··· Study material ···

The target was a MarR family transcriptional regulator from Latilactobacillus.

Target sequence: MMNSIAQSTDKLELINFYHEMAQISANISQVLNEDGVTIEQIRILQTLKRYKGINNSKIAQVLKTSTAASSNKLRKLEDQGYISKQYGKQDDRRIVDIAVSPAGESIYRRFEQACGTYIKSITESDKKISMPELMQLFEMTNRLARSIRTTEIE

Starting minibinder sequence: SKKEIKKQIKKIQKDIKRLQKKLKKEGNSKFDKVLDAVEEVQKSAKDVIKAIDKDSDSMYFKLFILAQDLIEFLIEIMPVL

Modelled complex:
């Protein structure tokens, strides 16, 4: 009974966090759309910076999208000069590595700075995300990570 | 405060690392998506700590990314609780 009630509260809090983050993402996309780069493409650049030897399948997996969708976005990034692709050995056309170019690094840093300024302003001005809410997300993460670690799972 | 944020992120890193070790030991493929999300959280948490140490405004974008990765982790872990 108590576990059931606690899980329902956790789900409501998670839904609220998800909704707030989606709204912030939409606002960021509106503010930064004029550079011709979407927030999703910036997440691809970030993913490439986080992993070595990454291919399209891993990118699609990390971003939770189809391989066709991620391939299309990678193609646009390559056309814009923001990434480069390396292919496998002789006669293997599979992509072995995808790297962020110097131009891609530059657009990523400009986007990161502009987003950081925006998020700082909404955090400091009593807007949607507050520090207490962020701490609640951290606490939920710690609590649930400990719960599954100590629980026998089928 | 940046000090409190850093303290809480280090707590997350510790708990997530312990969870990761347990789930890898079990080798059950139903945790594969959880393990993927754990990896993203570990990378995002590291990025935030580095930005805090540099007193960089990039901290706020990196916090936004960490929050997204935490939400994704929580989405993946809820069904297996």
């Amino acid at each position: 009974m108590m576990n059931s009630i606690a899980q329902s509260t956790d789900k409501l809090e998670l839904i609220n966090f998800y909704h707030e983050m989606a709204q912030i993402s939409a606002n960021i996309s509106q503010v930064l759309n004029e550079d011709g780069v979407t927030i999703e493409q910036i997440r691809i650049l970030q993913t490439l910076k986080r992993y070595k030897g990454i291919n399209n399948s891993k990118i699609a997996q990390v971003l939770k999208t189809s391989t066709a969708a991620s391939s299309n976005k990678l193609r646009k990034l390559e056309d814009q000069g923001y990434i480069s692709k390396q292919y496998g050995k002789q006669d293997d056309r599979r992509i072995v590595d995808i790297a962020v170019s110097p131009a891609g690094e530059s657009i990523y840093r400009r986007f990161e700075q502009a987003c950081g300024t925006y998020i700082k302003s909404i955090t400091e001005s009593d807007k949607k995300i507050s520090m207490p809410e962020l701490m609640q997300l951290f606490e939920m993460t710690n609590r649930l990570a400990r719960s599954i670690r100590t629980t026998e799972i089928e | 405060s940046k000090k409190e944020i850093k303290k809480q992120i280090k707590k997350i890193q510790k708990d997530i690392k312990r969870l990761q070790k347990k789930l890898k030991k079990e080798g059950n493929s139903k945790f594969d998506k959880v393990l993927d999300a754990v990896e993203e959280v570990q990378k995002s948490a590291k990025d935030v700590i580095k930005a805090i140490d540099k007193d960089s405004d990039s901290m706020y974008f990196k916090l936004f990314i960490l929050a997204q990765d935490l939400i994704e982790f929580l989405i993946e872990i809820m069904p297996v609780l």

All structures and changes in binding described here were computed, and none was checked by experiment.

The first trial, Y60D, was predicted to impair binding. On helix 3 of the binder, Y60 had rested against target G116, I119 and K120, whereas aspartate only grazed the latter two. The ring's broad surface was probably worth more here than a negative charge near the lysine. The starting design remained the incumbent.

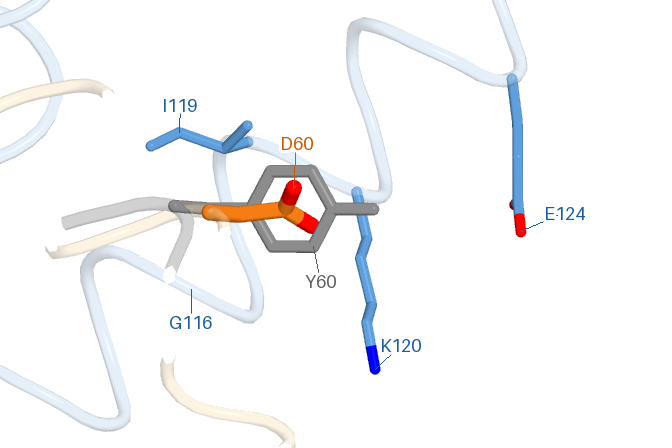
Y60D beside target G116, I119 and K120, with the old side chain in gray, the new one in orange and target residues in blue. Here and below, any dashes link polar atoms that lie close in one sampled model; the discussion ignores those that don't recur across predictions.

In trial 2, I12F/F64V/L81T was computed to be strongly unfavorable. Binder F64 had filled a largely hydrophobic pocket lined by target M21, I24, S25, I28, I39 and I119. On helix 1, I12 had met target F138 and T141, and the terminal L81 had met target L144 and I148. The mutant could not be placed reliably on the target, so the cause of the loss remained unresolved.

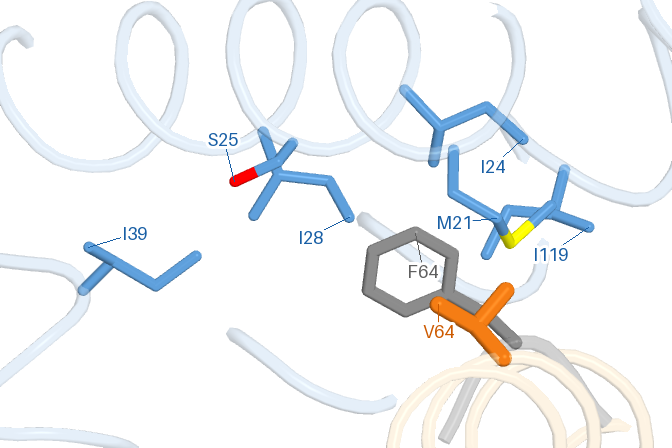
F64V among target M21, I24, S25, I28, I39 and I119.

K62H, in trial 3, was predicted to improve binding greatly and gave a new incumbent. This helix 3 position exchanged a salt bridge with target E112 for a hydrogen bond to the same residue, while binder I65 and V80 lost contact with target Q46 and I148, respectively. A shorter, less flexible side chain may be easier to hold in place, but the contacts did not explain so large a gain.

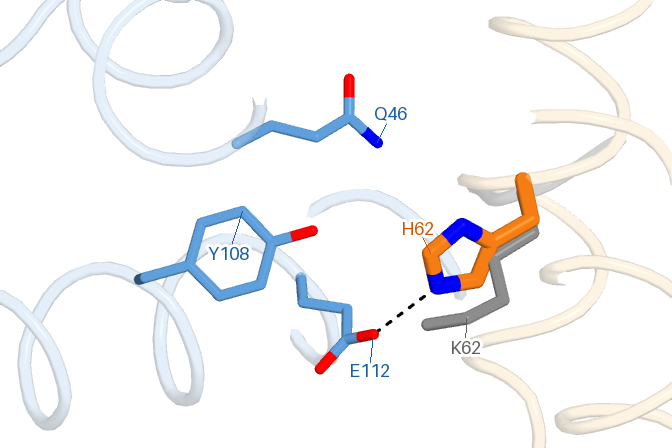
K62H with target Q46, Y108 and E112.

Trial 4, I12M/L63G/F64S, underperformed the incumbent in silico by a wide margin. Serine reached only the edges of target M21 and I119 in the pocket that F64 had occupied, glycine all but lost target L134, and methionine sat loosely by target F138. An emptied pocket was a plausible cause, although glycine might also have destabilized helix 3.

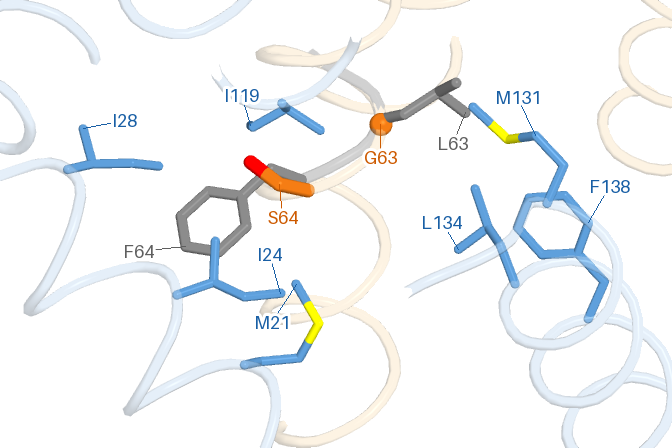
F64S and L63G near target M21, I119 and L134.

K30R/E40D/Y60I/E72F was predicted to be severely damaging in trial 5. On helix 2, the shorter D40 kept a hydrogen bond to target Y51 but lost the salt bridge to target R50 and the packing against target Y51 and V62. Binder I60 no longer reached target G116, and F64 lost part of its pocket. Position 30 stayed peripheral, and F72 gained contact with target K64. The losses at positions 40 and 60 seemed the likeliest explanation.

···

— What this task involves —
Write out each line of the data that holds the string "sequence".

— Answer section —
Target sequence: MMNSIAQSTDKLELINFYHEMAQISANISQVLNEDGVTIEQIRILQTLKRYKGINNSKIAQVLKTSTAASSNKLRKLEDQGYISKQYGKQDDRRIVDIAVSPAGESIYRRFEQACGTYIKSITESDKKISMPELMQLFEMTNRLARSIRTTEIE
Starting minibinder sequence: SKKEIKKQIKKIQKDIKRLQKKLKKEGNSKFDKVLDAVEEVQKSAKDVIKAIDKDSDSMYFKLFILAQDLIEFLIEIMPVL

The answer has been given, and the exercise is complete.